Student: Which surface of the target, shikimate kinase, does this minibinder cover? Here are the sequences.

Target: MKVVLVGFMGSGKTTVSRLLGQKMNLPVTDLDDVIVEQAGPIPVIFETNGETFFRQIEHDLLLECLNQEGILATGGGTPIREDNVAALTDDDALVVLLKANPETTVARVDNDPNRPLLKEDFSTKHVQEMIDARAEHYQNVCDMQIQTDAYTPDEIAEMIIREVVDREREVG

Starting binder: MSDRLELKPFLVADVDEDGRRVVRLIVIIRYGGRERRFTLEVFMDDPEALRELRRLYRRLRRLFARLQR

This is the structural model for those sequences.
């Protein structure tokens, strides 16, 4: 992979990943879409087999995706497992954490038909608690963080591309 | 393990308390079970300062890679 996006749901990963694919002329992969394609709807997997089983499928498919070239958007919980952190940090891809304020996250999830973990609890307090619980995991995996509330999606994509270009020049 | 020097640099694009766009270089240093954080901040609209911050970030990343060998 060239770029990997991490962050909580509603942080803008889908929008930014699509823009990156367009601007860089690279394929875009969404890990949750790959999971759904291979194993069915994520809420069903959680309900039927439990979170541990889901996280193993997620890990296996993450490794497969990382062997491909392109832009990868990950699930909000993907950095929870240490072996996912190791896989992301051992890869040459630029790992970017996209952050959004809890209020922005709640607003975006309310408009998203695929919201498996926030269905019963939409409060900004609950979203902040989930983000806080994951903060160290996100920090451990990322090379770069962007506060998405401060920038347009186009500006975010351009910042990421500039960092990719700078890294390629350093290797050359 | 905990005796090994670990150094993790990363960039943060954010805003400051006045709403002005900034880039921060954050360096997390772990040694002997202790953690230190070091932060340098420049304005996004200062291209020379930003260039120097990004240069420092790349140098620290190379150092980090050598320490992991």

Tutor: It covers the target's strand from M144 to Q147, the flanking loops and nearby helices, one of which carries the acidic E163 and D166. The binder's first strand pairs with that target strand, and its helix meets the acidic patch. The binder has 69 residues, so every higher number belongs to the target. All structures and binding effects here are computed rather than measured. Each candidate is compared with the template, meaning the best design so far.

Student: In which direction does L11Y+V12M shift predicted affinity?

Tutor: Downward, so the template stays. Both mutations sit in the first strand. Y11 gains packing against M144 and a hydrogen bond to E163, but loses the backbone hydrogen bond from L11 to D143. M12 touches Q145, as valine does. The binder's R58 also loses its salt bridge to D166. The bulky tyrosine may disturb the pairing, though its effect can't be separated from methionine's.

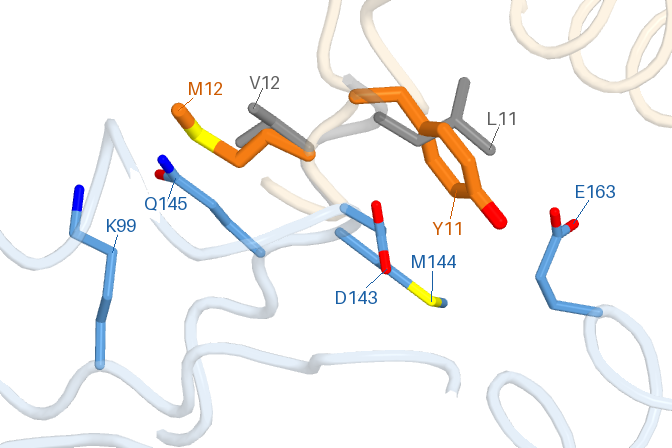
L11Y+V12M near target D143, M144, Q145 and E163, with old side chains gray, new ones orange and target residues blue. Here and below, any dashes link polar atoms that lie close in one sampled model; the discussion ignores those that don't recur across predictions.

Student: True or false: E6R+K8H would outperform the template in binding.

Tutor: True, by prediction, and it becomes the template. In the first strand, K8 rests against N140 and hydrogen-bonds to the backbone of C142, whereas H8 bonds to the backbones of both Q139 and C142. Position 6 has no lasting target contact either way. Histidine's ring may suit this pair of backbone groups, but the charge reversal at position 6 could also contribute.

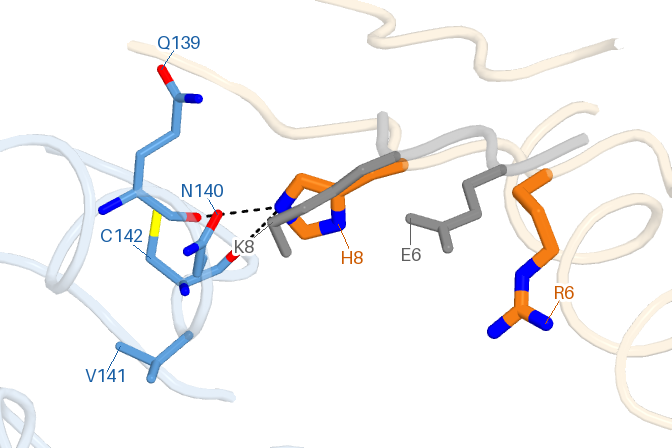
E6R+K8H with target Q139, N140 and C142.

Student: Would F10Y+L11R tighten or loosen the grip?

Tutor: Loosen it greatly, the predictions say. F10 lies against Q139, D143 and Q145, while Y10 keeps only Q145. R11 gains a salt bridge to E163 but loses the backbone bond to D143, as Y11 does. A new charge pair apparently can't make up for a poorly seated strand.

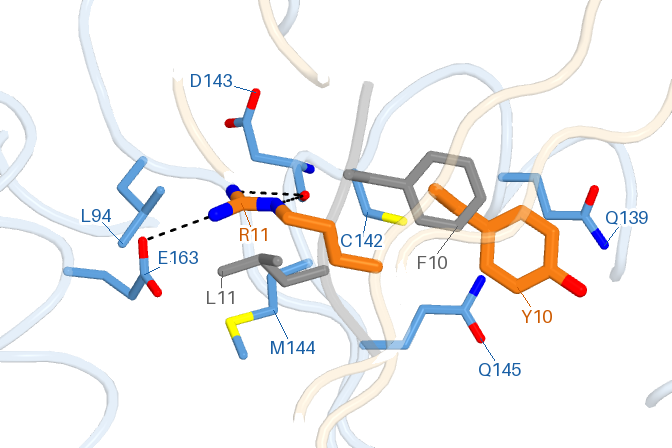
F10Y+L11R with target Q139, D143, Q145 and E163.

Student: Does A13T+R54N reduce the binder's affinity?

**Task directions**
Beginning with the line above that contains "Student: True or" and finishing with the line that contains "E6R+K8H with target Q139, N140 and C142.", print those lines exactly and only. Skip all pictures.

**Your response**
Student: True or false: E6R+K8H would outperform the template in binding.

Tutor: True, by prediction, and it becomes the template. In the first strand, K8 rests against N140 and hydrogen-bonds to the backbone of C142, whereas H8 bonds to the backbones of both Q139 and C142. Position 6 has no lasting target contact either way. Histidine's ring may suit this pair of backbone groups, but the charge reversal at position 6 could also contribute.

E6R+K8H with target Q139, N140 and C142.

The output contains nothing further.